==== INFORMATION GIVEN ====

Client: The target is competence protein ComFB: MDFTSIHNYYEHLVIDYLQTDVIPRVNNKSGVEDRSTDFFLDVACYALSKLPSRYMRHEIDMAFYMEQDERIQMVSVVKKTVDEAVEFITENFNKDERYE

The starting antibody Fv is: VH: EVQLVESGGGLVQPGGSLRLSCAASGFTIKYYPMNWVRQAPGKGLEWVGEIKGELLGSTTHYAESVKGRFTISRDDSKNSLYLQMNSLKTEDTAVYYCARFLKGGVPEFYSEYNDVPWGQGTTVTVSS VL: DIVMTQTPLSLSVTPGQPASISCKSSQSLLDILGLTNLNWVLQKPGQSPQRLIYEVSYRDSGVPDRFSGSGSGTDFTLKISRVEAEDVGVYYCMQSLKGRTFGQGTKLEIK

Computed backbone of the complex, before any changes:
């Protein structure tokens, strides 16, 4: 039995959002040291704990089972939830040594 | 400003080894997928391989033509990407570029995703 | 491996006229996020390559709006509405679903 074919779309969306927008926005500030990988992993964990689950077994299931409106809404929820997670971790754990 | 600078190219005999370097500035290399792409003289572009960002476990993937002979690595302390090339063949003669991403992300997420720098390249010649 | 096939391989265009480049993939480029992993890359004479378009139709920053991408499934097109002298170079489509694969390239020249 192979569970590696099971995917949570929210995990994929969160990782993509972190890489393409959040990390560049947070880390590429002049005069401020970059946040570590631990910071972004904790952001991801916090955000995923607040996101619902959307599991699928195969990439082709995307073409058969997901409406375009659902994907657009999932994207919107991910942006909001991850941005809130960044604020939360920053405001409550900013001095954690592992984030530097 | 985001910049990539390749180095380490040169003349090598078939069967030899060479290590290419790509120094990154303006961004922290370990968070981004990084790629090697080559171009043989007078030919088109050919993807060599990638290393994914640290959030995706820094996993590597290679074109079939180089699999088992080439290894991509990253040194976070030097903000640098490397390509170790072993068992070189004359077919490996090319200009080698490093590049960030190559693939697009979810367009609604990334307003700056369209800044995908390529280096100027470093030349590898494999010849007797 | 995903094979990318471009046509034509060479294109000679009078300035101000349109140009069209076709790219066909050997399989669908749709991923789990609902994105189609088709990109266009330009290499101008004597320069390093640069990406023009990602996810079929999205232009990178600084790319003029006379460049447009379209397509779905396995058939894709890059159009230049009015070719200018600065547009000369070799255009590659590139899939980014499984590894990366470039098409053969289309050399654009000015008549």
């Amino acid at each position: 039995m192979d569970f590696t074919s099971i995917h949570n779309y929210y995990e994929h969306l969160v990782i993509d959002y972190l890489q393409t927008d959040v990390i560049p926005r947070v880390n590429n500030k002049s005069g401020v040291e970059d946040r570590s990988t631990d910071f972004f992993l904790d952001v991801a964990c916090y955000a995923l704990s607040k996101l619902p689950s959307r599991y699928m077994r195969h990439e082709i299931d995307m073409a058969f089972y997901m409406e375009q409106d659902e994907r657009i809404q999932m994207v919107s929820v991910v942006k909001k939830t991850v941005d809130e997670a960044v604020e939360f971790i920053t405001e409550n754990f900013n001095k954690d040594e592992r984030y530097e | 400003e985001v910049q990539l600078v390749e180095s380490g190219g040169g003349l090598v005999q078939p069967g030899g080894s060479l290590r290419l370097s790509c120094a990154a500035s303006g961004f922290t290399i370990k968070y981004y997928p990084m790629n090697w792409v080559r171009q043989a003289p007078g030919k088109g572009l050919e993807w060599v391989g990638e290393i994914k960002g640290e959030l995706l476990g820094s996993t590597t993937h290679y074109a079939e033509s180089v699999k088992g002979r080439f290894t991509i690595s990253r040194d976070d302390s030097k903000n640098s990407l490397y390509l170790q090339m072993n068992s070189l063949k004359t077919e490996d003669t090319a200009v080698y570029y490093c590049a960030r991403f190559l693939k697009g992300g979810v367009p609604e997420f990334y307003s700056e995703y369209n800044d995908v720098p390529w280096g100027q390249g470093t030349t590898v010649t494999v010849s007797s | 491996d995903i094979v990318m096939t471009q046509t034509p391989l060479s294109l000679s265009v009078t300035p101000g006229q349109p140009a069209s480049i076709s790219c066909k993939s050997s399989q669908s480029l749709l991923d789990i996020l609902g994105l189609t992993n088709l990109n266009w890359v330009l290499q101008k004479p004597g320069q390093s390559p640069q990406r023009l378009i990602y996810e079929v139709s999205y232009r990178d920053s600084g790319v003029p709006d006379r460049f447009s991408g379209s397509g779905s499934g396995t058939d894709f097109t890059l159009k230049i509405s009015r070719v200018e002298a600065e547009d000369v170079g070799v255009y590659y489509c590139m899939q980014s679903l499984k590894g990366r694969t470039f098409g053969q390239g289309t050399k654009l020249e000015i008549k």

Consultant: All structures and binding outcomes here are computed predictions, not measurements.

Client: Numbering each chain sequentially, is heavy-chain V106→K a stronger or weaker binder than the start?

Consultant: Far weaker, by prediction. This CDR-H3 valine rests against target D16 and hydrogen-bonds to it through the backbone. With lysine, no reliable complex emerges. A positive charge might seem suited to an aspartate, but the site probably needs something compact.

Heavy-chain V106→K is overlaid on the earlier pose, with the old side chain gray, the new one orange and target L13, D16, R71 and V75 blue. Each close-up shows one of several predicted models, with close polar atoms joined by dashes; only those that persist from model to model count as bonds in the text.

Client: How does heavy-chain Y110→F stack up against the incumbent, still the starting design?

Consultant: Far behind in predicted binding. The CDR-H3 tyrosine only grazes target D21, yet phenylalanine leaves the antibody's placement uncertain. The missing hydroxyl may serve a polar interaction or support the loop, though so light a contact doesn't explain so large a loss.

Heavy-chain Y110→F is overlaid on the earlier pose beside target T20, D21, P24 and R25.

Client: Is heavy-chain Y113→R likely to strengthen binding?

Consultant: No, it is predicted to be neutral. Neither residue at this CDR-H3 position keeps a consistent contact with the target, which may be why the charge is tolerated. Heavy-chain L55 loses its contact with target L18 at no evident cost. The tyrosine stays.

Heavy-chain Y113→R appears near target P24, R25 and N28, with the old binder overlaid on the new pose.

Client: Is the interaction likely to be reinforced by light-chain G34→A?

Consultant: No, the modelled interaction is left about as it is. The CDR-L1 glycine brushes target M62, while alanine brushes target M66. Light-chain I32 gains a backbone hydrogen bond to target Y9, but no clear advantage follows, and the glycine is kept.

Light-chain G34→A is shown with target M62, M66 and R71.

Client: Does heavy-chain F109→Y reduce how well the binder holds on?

====

* _PROBLEM REQUIREMENTS_:
The response should be the lines from the one containing "Consultant: No, the" through the last line of the data, set down exactly and with no other line.

* _EXERCISE SOLUTION_:
Consultant: No, the modelled interaction is left about as it is. The CDR-L1 glycine brushes target M62, while alanine brushes target M66. Light-chain I32 gains a backbone hydrogen bond to target Y9, but no clear advantage follows, and the glycine is kept.

Light-chain G34→A is shown with target M62, M66 and R71.

Client: Does heavy-chain F109→Y reduce how well the binder holds on?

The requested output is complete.